На самом обрыве, свесив ноги вниз, в темноту, и глядя на тихо плывущую внизу широкую гладь Волги, сидел сам атаман с несколькими казаками, которые постарше. И говорил атаман:

– Ни черта сделать они с нами не могут!.. Народ старой воли еще не забыл и расстаться с ней не захочет… Как они ни крути, как ни лютуй, а народ все не унимается. Не успели тогда с Заруцким в Астрахани управиться, сичас же под самую Москву Баловень с товарищи подкатил. Повесил его боярин Лыков на Калуже, – Колбак со своей станицей появился и давай царствовать тут над всем Каспием. Никогда народ не покорится им!.. И очень уж низко они о казаке понимать стали… Когда турки поляков нажали, не пришли разве казаки под Хотин помочь против неверных? Сами пришли, доброй волей, без кнута… И не полтора человека, а целых двадцать тысяч подошло… А кто Сибирское царство царям дал?
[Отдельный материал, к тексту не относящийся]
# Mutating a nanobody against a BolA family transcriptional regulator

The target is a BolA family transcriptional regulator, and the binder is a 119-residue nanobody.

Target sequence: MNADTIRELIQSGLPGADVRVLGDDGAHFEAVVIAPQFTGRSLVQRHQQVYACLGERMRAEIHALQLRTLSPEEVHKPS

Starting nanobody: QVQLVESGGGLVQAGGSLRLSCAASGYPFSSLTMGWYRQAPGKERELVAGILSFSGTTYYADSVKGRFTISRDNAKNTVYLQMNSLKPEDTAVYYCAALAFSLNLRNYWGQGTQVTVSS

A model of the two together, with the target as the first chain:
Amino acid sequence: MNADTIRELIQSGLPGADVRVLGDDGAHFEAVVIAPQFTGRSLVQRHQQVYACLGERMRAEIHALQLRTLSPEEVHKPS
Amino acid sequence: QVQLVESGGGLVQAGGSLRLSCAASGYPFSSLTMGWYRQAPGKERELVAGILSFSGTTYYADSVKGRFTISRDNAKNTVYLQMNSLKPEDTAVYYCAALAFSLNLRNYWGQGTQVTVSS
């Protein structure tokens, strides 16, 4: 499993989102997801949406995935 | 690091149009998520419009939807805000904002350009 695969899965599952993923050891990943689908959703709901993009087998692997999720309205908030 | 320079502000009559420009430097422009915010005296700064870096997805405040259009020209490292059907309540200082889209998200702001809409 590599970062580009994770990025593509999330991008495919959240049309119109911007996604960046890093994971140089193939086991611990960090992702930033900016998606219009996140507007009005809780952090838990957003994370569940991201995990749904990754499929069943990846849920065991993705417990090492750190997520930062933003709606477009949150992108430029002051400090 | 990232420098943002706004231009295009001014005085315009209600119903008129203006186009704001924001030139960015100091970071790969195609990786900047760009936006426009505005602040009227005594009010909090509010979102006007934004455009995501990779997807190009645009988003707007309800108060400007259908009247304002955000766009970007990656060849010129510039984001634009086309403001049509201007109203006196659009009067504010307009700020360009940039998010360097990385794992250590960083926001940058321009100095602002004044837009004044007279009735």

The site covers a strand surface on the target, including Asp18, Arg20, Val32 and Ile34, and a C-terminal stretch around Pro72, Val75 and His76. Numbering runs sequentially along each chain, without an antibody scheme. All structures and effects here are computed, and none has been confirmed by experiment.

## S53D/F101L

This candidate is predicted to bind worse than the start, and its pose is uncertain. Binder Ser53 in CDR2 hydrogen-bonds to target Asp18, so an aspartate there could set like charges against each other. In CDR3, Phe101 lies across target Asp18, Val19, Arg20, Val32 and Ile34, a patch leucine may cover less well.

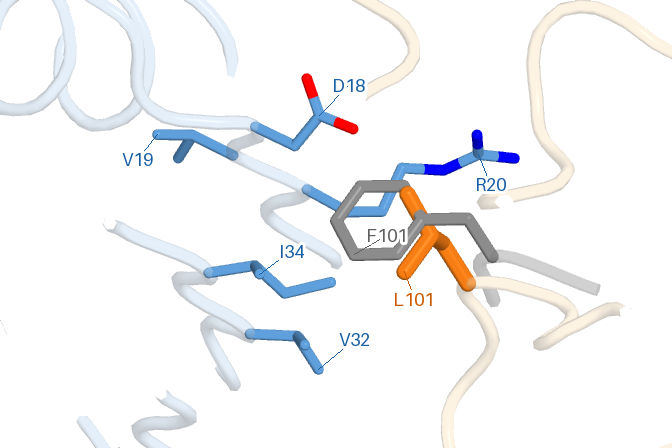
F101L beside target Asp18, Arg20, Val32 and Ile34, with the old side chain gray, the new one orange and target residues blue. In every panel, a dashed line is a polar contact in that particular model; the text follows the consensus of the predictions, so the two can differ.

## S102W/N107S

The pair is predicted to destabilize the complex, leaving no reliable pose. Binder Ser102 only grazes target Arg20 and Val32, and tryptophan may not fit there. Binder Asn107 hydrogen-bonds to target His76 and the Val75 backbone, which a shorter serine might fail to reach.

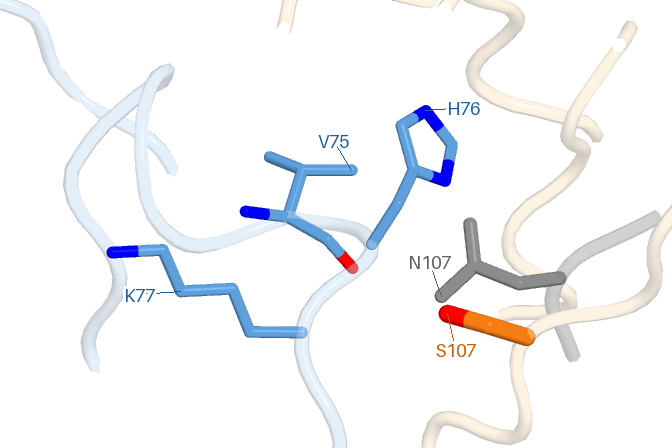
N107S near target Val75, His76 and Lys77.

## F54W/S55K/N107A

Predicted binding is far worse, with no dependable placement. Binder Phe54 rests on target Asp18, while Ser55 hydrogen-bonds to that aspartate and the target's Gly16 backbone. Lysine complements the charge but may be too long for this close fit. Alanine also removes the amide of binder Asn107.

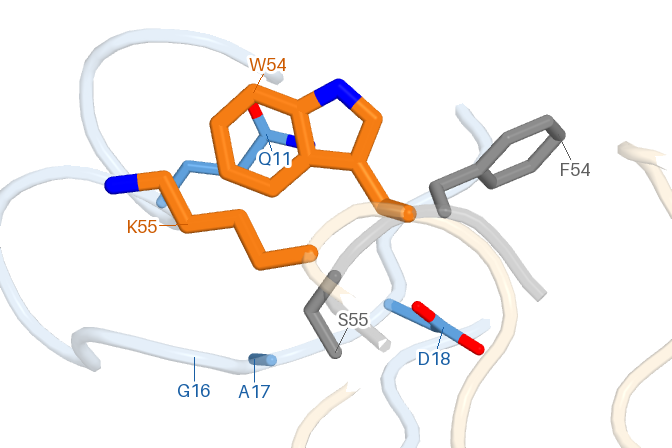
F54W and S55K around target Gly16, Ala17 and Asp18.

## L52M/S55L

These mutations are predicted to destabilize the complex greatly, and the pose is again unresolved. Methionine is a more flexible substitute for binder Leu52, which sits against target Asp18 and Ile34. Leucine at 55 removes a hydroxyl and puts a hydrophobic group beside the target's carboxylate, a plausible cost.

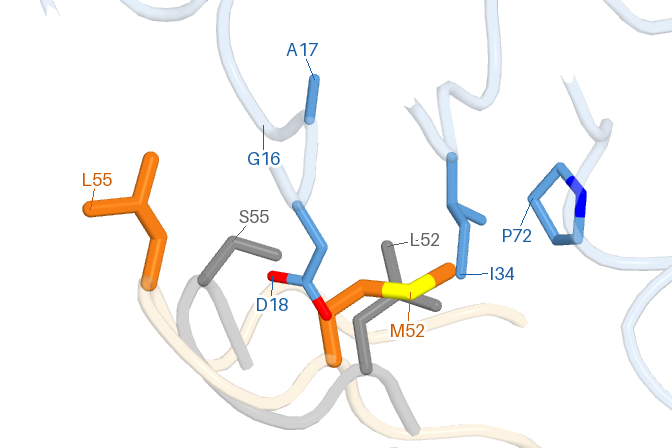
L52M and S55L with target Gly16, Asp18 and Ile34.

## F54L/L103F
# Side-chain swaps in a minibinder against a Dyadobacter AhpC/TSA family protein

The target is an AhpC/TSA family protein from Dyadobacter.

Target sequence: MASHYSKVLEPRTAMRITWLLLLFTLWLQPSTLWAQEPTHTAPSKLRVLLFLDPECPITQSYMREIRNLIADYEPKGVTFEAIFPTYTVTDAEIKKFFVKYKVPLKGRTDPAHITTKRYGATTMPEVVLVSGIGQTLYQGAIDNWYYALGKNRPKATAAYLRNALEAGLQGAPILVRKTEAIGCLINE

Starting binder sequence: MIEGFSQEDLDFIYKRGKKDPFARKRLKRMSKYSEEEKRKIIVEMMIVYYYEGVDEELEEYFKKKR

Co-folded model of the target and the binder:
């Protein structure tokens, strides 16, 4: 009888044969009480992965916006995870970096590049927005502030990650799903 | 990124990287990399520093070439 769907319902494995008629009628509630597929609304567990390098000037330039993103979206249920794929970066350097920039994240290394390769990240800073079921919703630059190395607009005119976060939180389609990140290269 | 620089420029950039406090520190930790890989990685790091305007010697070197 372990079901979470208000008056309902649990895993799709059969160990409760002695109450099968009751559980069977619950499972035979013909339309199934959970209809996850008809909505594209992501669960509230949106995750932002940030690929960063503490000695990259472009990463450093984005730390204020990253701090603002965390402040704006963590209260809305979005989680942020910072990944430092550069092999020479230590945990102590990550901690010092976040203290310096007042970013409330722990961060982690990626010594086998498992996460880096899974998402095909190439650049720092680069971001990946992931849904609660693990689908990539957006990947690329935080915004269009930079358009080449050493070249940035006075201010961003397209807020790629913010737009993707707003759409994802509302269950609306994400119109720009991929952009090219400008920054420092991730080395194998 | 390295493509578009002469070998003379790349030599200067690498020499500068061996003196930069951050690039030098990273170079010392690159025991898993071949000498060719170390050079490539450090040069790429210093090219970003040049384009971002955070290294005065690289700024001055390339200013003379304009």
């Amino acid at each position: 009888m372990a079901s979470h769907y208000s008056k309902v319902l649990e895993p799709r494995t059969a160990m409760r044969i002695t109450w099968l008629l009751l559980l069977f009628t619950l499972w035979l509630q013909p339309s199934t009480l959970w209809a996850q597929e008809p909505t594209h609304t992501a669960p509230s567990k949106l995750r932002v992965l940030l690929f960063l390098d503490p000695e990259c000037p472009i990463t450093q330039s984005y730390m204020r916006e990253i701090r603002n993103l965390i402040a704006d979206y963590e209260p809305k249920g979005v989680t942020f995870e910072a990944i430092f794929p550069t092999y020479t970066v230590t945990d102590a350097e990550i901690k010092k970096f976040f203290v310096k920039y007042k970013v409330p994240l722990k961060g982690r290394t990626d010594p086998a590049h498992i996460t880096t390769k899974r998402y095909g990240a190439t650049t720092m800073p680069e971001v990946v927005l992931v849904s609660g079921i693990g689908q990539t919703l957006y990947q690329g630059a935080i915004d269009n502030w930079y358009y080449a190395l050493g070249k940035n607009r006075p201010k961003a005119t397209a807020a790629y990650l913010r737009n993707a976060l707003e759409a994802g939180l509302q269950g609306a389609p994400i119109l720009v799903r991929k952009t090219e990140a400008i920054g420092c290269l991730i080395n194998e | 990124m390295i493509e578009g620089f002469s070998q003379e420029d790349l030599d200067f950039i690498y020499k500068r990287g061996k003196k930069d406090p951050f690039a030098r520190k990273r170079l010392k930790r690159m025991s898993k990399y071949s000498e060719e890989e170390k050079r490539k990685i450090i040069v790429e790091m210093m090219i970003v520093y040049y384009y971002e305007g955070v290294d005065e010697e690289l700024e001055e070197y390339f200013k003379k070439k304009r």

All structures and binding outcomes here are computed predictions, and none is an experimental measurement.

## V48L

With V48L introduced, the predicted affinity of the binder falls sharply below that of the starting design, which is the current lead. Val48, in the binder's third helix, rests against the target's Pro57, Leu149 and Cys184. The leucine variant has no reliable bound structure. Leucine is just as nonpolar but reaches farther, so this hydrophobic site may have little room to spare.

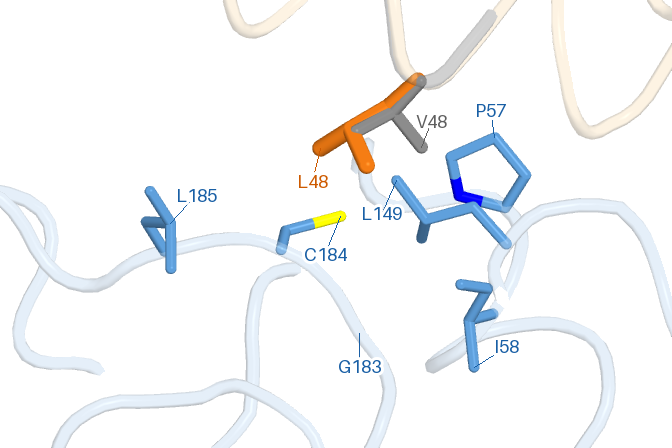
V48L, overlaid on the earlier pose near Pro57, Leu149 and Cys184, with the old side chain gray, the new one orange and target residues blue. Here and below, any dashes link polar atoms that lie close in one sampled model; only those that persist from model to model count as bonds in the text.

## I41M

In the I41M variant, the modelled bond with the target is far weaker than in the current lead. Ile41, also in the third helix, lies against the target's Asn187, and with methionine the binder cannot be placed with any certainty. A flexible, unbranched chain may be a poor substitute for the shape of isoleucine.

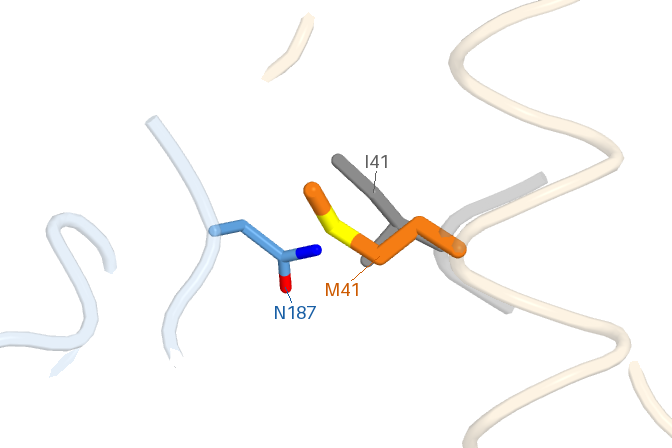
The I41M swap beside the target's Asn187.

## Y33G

Казаки!.. Ермак… Только службу-то казацкую они забывают скоро, а чуть пошалят где казаки, крик подымут, словно светопреставление начинается… Кабы смелы, давным-давно они и Дон, и Запорожье прикончили бы, а вот не трогают да еще царские гостинцы казакам кажный год посылают: это-де государь великий вас жалует… А донцов и всего-то каких двадцать тысяч наберется…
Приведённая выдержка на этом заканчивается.